- [What the task asks] For the entries that follow, restate word for word the line containing "Every structure and", the line containing "Swapping asparagine 24", and every line that lies between them.

BEGIN

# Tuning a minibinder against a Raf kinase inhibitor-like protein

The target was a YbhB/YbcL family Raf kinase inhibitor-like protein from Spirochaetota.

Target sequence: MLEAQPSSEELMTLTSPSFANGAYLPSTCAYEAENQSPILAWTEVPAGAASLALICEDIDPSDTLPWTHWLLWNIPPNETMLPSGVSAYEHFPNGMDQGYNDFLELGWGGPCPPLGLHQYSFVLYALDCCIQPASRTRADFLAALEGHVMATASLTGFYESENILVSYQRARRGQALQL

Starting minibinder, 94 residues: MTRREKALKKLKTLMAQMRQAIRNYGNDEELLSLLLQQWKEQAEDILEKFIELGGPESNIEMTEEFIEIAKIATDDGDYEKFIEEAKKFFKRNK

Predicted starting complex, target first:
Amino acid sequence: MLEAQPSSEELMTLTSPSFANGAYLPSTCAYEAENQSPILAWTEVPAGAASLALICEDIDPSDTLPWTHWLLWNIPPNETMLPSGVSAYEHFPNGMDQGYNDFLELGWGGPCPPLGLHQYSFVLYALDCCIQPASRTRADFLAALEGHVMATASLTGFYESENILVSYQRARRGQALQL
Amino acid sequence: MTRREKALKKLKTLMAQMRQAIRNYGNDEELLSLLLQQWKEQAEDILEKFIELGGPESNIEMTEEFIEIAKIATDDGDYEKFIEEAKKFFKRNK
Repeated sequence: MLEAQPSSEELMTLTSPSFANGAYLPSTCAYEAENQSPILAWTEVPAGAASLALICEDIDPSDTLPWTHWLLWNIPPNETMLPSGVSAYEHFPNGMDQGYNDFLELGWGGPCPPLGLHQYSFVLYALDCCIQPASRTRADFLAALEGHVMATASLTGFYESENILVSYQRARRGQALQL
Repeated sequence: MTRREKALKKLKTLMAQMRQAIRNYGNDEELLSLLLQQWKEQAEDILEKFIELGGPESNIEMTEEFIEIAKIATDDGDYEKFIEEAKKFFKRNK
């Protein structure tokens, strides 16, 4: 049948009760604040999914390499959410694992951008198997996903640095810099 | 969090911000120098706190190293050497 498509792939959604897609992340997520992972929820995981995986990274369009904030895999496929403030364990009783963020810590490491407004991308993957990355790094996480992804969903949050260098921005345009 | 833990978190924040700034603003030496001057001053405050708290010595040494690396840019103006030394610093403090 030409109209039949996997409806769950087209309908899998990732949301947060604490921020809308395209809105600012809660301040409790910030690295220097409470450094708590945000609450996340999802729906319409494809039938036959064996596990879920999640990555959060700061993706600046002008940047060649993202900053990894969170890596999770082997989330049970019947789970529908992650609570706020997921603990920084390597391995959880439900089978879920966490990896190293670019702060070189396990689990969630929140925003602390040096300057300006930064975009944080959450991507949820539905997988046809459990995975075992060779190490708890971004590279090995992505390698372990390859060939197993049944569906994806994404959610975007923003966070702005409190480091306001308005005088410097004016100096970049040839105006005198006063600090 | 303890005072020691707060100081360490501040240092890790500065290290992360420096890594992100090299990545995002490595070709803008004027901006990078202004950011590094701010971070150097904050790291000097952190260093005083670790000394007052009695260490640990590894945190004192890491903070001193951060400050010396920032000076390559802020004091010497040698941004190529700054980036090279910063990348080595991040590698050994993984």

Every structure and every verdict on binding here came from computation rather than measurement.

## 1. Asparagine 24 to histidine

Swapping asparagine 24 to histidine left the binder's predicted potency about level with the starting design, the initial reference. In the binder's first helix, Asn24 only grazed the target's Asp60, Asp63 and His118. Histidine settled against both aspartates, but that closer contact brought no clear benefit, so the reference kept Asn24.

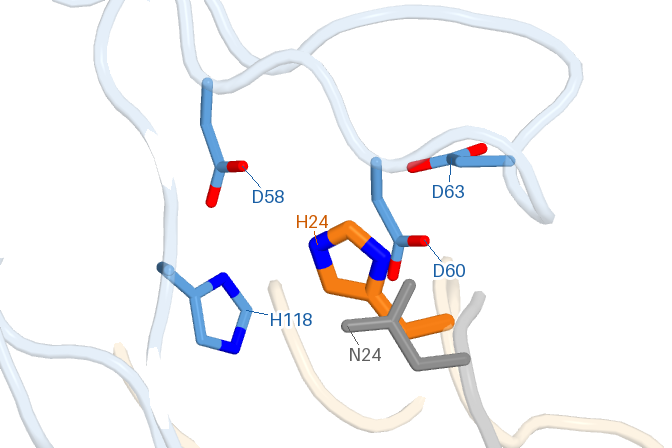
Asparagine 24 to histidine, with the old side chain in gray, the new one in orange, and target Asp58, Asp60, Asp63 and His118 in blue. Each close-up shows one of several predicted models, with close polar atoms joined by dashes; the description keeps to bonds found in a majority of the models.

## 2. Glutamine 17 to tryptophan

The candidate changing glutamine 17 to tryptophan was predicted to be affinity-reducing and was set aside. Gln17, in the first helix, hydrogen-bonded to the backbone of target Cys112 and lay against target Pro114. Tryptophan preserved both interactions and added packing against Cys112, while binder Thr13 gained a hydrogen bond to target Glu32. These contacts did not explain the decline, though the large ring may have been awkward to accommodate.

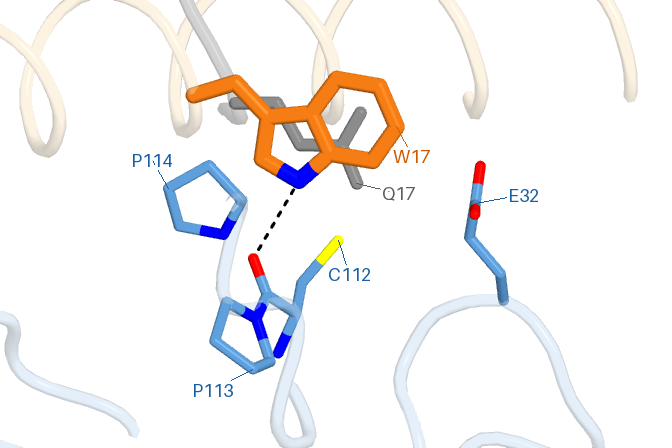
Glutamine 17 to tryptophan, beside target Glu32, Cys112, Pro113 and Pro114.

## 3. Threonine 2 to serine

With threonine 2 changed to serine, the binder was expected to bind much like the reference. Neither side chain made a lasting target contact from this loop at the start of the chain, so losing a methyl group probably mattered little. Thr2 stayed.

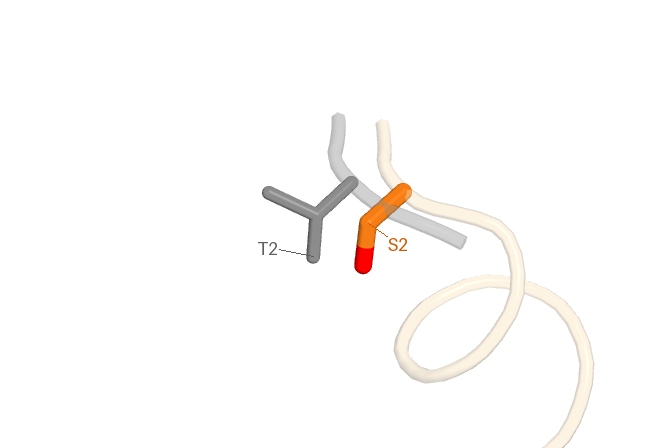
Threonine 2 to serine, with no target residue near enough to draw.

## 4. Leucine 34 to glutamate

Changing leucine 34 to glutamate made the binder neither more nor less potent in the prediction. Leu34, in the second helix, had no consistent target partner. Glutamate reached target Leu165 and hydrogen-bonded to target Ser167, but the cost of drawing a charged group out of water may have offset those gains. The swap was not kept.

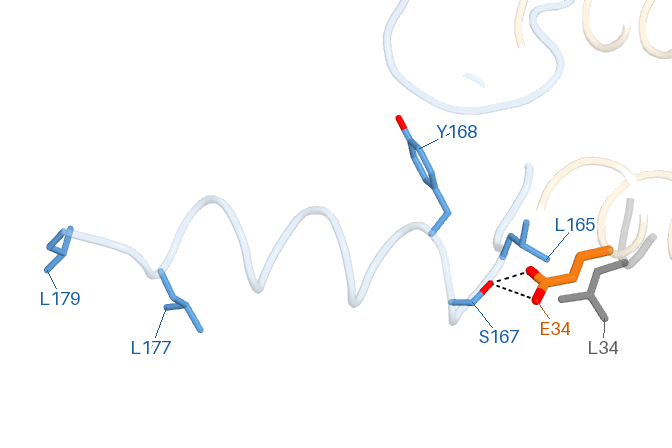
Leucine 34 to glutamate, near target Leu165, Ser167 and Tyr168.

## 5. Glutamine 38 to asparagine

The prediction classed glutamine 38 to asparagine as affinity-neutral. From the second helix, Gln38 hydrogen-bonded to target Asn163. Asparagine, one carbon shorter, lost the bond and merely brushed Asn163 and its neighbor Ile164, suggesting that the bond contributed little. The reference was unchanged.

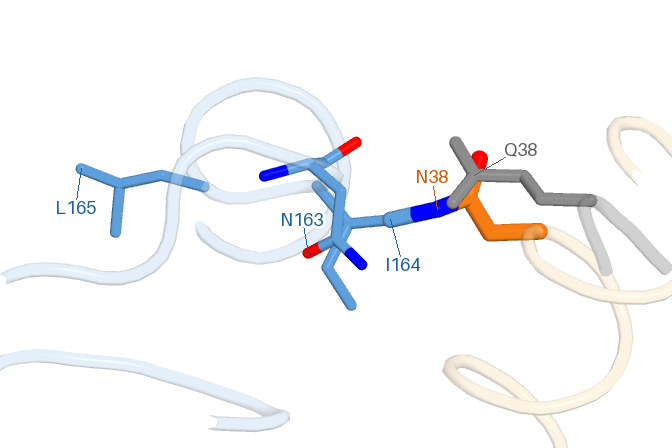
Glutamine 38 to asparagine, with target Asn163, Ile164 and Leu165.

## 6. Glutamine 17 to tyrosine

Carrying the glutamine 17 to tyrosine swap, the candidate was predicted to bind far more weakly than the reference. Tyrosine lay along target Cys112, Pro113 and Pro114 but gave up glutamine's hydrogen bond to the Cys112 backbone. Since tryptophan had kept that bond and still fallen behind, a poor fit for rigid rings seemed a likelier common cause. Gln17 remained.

END

- [Task result]
Every structure and every verdict on binding here came from computation rather than measurement.

## 1. Asparagine 24 to histidine

Swapping asparagine 24 to histidine left the binder's predicted potency about level with the starting design, the initial reference. In the binder's first helix, Asn24 only grazed the target's Asp60, Asp63 and His118. Histidine settled against both aspartates, but that closer contact brought no clear benefit, so the reference kept Asn24.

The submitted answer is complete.